I find sitting and reflecting is too hard and I can't deal with it right now.
It is easier to somewhat live in denial, pretend for a few moments that everything is how it used to be.
Everything is fine.
I am fine.
Not quite sure how anyone could truly deny everything that has happened.
Honestly my first thought looking back over the last year is Holy Hell - did all that really happen?
A team of doctors, nurses, and specialist have been working over the last year to save my life and rid my body of this cancer.
To get me to this point.
But now that I am there, now what?
They told me what to do, what not to do. What to eat, what not to eat. Use, not use, take, not take.
And sometimes they even told me how and what to feel.
But now... I don't see them as often, every 3-6 months, some even longer.
I don't know what I am supposed to be feeling.
I have heard from others that this time is often more difficult emotionally than when actually going through the treatments.
I still have a hard time believing it all.
So am I in denial?
It is the only way I am coping.
Of course seeing certain things bring the feelings and fears right back to the surface.
My scars, short hair and the numerous medications I have to take daily.
Maybe why my emotions are so raw right now is because I am coming up on a lot of one year marks...
The day I found my tumor and fear set in,
the day I got my diagnosis and life was forever changed,
the first day of chemo that I am still trying to recover from its side effects.
But the one I am trying to focus on most, that brings much need excitement is Gage's First Birthday!
My little baby is turning one.
He has helped me get thought some of my darkest times with his sweet smile, a quick little snuggle and his always on-the-go personality.

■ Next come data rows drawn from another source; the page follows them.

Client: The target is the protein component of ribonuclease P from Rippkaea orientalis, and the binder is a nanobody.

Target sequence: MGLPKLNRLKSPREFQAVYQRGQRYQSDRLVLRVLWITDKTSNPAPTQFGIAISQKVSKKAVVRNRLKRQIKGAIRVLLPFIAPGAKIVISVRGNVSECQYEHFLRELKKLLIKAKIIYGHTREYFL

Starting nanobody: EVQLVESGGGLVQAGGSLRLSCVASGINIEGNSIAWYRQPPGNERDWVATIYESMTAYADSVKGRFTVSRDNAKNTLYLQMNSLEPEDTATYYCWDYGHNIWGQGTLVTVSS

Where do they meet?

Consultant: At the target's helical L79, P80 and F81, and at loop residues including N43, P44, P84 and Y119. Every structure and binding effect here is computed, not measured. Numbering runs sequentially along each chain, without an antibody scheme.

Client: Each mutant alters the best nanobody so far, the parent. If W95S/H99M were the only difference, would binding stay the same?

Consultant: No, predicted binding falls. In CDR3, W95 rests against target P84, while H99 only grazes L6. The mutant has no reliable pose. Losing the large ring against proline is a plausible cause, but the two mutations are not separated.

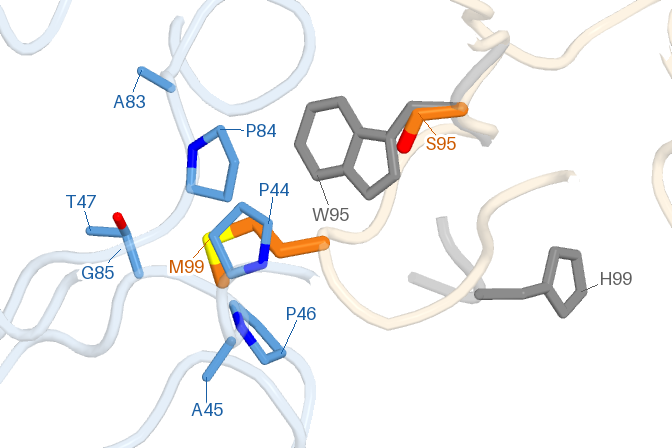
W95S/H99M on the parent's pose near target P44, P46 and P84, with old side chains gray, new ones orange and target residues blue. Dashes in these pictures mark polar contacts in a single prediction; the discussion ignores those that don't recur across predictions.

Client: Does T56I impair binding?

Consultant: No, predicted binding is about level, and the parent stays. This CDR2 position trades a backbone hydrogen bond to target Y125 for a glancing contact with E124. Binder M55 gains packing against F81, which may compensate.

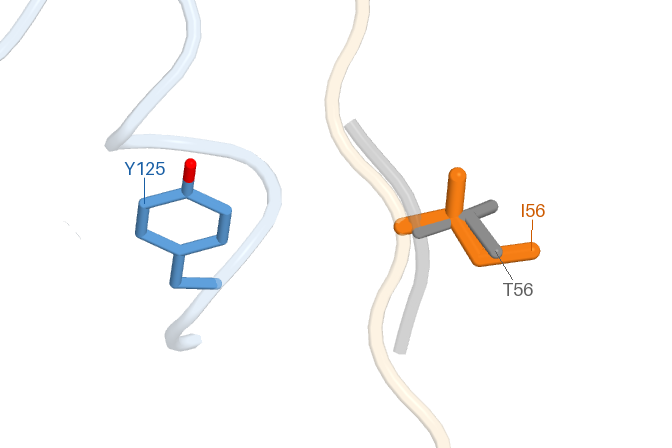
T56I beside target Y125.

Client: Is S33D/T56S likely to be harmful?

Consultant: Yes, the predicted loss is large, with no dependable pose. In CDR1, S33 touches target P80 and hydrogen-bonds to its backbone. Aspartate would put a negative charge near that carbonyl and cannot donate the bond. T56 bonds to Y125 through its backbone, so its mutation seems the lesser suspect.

I know in time things will get less scary and overwhelming.
Things will get better!
(Why was I at Instacare? I got a small rash a got a few days ago. Just thinking it might be a delayed allergic reaction to a new medication, I wasn't too worried. Then it started to spread and got very painful with lots of small blisters. A call to my oncologist, who urged me to get it looked at, rather than wait to see him on Monday. Well... I have shingles. So, now more medications but hopefully it was caught soon enough and it will only last for a few weeks.)